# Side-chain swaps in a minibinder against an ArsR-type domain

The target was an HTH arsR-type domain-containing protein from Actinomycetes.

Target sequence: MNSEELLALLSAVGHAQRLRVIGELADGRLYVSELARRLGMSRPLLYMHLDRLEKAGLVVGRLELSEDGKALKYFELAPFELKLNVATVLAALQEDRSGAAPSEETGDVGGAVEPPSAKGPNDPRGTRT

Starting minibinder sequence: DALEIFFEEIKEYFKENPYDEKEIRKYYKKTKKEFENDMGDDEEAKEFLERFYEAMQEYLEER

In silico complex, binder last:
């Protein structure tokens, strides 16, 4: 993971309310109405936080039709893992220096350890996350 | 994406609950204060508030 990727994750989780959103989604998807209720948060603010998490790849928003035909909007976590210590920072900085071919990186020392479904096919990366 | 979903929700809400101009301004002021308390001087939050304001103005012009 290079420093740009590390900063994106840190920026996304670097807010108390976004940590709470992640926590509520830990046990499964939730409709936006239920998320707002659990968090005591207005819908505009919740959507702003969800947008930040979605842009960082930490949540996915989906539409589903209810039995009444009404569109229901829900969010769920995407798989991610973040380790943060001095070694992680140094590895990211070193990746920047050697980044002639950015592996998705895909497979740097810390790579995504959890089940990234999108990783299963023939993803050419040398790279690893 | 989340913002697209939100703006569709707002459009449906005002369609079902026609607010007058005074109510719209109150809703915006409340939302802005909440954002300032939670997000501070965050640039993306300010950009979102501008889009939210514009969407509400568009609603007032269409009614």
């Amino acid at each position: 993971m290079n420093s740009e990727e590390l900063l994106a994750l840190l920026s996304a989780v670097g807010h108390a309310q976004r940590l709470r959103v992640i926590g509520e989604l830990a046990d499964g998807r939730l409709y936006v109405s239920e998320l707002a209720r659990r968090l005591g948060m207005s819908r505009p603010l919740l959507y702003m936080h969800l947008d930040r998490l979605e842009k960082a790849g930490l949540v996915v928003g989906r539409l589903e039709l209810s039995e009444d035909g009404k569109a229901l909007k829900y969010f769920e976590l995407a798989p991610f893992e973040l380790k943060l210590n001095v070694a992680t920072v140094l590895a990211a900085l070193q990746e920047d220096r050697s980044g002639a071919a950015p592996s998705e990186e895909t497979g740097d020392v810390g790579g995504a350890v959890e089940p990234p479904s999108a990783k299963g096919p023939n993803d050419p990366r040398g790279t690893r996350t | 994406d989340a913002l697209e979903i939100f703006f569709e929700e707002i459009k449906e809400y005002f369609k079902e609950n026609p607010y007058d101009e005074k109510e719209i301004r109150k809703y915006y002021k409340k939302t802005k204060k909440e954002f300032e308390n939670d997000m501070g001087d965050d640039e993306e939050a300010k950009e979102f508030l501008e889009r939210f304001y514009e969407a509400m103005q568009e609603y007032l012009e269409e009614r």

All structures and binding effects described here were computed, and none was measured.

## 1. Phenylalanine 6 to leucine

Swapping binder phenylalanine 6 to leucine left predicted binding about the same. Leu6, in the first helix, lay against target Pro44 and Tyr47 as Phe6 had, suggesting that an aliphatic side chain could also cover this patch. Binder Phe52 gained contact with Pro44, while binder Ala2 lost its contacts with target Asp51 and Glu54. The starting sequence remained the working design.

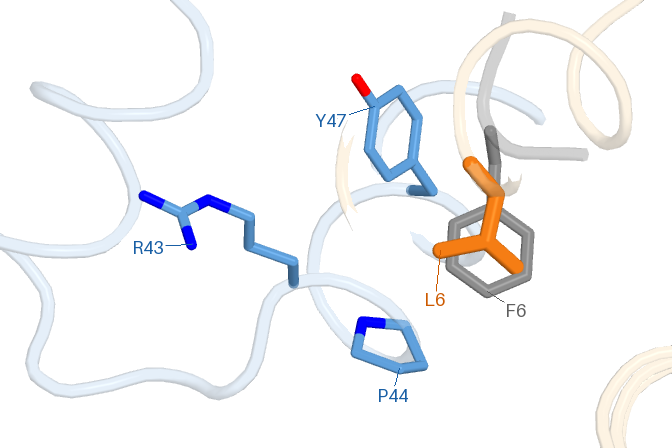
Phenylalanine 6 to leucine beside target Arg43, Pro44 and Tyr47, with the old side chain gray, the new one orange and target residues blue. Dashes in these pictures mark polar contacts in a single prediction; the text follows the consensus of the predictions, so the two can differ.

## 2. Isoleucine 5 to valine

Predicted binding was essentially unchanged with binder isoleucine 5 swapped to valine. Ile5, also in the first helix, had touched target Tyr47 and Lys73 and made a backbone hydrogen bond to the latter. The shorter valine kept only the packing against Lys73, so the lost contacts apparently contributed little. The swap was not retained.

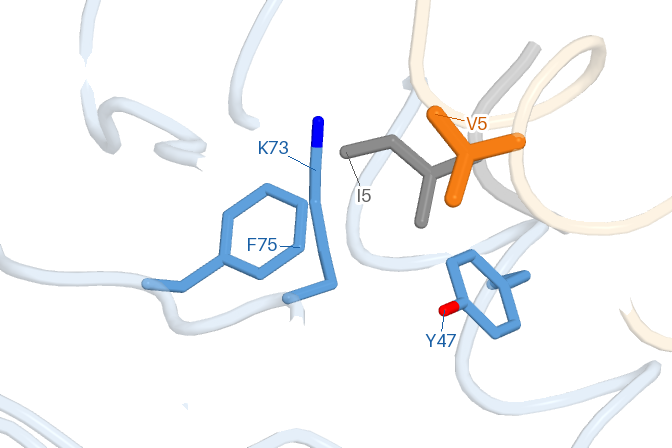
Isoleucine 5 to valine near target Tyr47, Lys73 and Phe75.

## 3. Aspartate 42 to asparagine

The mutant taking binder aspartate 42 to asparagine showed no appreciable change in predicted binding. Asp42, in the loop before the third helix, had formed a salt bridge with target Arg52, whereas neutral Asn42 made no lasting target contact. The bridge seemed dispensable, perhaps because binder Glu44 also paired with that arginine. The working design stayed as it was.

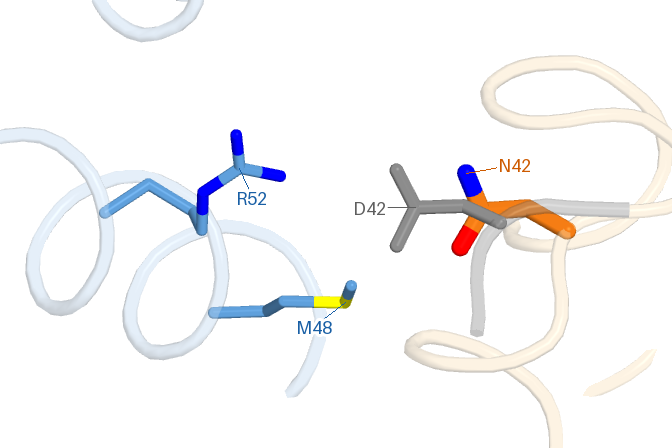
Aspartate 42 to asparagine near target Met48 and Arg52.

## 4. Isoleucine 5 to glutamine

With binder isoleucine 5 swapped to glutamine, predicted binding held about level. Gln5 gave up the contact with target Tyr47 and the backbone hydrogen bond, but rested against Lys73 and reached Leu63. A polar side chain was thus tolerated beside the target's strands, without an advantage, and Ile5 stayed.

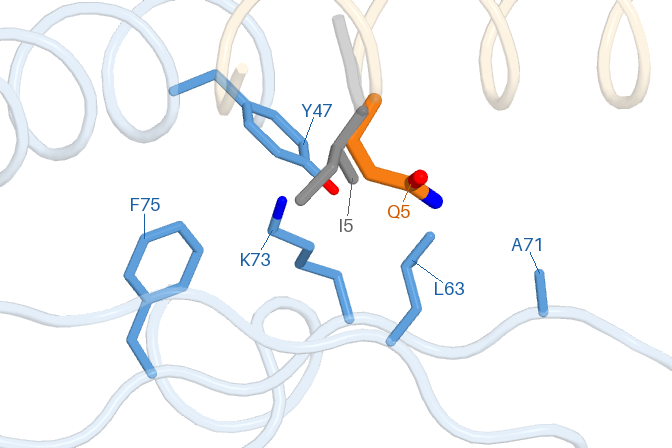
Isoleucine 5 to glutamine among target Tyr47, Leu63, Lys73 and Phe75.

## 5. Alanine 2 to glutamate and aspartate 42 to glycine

= = = = = = =

• TASK BRIEF
Using the data above, return each line that includes the word "type".

• PROBLEM SOLUTION
# Side-chain swaps in a minibinder against an ArsR-type domain
The target was an HTH arsR-type domain-containing protein from Actinomycetes.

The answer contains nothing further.